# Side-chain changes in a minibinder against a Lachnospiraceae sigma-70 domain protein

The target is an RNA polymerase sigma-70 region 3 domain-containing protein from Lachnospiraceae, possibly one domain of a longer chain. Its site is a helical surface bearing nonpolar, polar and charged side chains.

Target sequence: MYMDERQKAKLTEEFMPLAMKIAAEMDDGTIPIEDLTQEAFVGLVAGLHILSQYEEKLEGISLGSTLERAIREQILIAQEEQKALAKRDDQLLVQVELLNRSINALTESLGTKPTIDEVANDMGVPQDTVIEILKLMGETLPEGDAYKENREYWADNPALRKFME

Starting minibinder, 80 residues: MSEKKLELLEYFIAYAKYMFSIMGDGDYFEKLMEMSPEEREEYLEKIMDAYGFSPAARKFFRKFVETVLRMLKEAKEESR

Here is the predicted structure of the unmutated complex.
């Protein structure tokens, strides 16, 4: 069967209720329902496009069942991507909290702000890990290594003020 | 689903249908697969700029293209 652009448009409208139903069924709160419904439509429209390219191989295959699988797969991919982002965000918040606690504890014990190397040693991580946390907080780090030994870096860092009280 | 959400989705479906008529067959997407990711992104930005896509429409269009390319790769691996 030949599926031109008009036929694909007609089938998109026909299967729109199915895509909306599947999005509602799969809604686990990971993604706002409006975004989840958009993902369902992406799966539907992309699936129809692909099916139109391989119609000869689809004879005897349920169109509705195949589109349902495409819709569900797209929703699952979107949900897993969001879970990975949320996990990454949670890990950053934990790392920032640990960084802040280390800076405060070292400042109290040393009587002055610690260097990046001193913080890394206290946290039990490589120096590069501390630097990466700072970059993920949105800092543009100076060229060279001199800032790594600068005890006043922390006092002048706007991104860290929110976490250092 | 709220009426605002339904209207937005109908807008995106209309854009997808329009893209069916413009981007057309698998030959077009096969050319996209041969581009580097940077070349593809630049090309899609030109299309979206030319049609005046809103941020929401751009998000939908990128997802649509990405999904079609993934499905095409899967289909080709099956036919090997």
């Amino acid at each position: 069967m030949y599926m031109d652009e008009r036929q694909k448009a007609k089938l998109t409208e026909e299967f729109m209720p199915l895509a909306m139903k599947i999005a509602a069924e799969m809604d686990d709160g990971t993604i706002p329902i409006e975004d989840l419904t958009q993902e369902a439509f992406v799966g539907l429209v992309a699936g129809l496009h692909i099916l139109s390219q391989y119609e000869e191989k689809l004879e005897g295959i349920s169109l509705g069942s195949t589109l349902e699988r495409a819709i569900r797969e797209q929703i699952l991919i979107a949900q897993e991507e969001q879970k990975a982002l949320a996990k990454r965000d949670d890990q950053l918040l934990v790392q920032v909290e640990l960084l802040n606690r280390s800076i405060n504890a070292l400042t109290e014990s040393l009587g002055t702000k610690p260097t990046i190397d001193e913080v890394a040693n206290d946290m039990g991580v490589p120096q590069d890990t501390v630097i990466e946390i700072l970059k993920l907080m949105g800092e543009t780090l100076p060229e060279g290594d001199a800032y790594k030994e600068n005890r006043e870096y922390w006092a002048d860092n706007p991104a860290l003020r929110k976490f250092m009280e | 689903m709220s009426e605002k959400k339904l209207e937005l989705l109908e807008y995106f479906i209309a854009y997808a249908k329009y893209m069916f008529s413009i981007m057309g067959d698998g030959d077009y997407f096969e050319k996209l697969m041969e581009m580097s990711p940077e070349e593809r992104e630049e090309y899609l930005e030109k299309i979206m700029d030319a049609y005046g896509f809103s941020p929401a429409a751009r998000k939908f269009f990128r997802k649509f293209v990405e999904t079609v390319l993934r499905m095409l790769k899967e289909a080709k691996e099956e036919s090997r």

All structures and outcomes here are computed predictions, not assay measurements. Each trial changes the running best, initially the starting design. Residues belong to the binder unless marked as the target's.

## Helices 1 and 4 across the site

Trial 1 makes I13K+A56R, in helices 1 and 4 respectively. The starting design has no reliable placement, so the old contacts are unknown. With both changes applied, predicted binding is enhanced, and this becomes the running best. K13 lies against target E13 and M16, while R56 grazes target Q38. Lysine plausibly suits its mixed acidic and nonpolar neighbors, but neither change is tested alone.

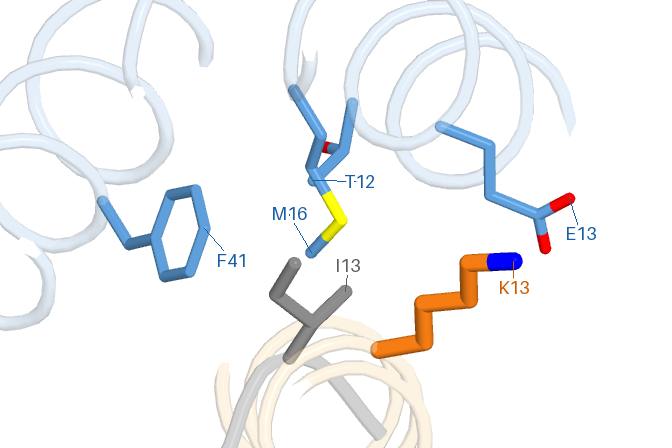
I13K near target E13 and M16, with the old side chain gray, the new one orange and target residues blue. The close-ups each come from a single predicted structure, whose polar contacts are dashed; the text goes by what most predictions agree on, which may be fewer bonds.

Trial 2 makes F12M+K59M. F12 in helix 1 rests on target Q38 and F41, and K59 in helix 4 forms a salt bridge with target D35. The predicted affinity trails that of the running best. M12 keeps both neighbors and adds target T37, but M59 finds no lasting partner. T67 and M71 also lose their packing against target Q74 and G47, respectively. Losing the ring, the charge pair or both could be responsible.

^^^^

What you write must be the entries restated word for word, from the opening line through the one holding "The target is", with nothing else.

■ RESPONSE FOR THIS EXERCISE:
# Side-chain changes in a minibinder against a Lachnospiraceae sigma-70 domain protein

The target is an RNA polymerase sigma-70 region 3 domain-containing protein from Lachnospiraceae, possibly one domain of a longer chain. Its site is a helical surface bearing nonpolar, polar and charged side chains.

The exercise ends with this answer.